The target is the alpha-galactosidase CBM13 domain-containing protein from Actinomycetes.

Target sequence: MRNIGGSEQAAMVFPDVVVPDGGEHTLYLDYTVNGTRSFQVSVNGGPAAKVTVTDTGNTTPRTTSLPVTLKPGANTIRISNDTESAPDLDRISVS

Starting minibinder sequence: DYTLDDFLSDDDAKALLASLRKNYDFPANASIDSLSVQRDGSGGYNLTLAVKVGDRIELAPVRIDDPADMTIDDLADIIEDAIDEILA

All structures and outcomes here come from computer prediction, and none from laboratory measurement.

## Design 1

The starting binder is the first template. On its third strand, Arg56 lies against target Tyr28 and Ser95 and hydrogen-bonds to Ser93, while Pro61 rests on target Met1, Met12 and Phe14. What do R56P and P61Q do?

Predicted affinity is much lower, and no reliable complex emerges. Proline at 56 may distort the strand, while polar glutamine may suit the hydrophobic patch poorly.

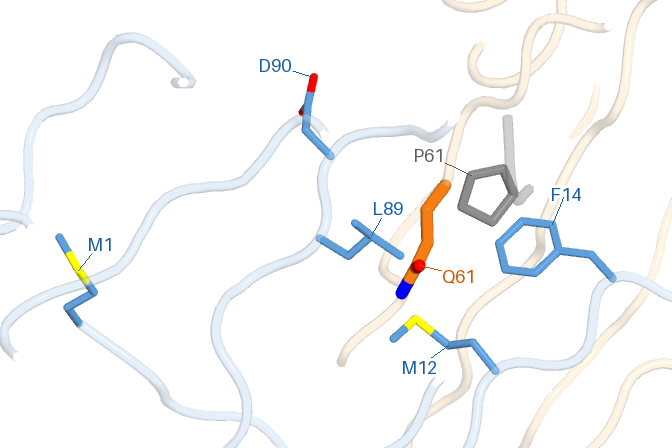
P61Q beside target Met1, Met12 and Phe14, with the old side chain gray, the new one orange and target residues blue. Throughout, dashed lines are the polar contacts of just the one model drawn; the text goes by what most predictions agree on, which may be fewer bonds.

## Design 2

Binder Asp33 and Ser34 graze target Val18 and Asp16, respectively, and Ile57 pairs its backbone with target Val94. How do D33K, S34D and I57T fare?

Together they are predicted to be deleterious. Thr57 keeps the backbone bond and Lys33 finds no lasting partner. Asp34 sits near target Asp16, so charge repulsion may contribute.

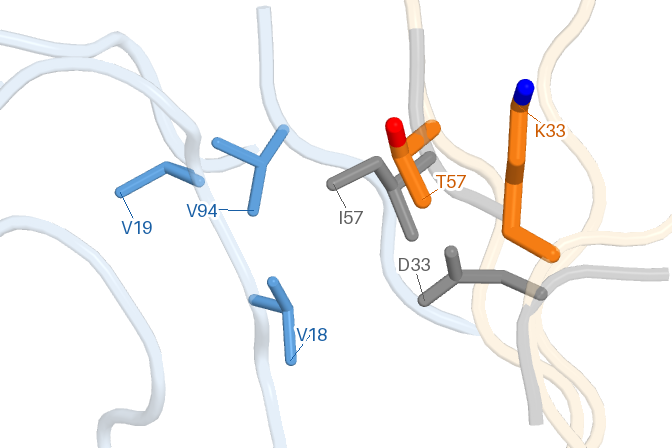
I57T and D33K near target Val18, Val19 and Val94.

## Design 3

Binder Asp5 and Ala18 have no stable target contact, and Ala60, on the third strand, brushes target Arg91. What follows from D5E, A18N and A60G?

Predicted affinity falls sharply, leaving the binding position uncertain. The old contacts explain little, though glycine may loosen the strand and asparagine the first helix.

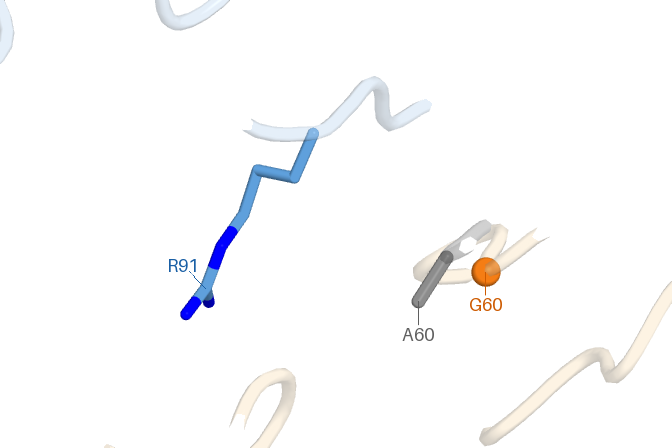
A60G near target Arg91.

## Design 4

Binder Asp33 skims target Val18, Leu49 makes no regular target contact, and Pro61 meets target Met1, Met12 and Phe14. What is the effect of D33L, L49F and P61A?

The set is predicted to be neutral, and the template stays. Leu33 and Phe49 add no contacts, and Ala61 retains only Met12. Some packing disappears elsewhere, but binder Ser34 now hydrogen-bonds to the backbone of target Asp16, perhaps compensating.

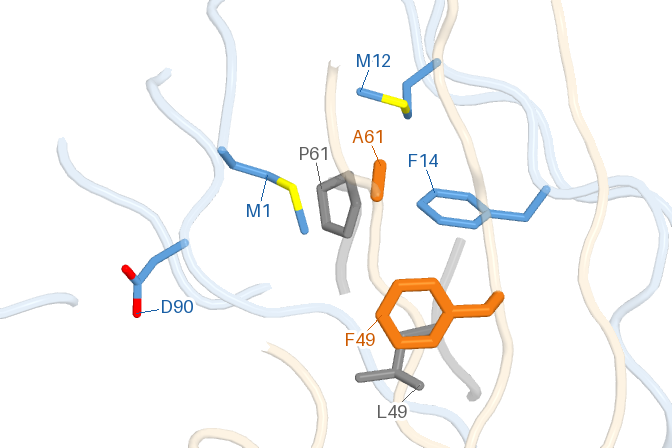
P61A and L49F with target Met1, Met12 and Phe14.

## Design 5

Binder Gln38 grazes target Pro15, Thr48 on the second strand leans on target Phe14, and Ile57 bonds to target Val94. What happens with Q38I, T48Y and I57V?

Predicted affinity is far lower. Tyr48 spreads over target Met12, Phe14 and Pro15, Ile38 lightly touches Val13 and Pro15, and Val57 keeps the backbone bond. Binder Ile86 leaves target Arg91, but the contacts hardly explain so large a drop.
• • • •
▶ **Exercise goal**
Repeat, word for word, the lines of the material above from the one holding "Together they are" through the one holding "Binder Asp33 skims". Leave out pictures.

▶ **Expected output**
Together they are predicted to be deleterious. Thr57 keeps the backbone bond and Lys33 finds no lasting partner. Asp34 sits near target Asp16, so charge repulsion may contribute.

I57T and D33K near target Val18, Val19 and Val94.

## Design 3

Binder Asp5 and Ala18 have no stable target contact, and Ala60, on the third strand, brushes target Arg91. What follows from D5E, A18N and A60G?

Predicted affinity falls sharply, leaving the binding position uncertain. The old contacts explain little, though glycine may loosen the strand and asparagine the first helix.

A60G near target Arg91.

## Design 4

Binder Asp33 skims target Val18, Leu49 makes no regular target contact, and Pro61 meets target Met1, Met12 and Phe14. What is the effect of D33L, L49F and P61A?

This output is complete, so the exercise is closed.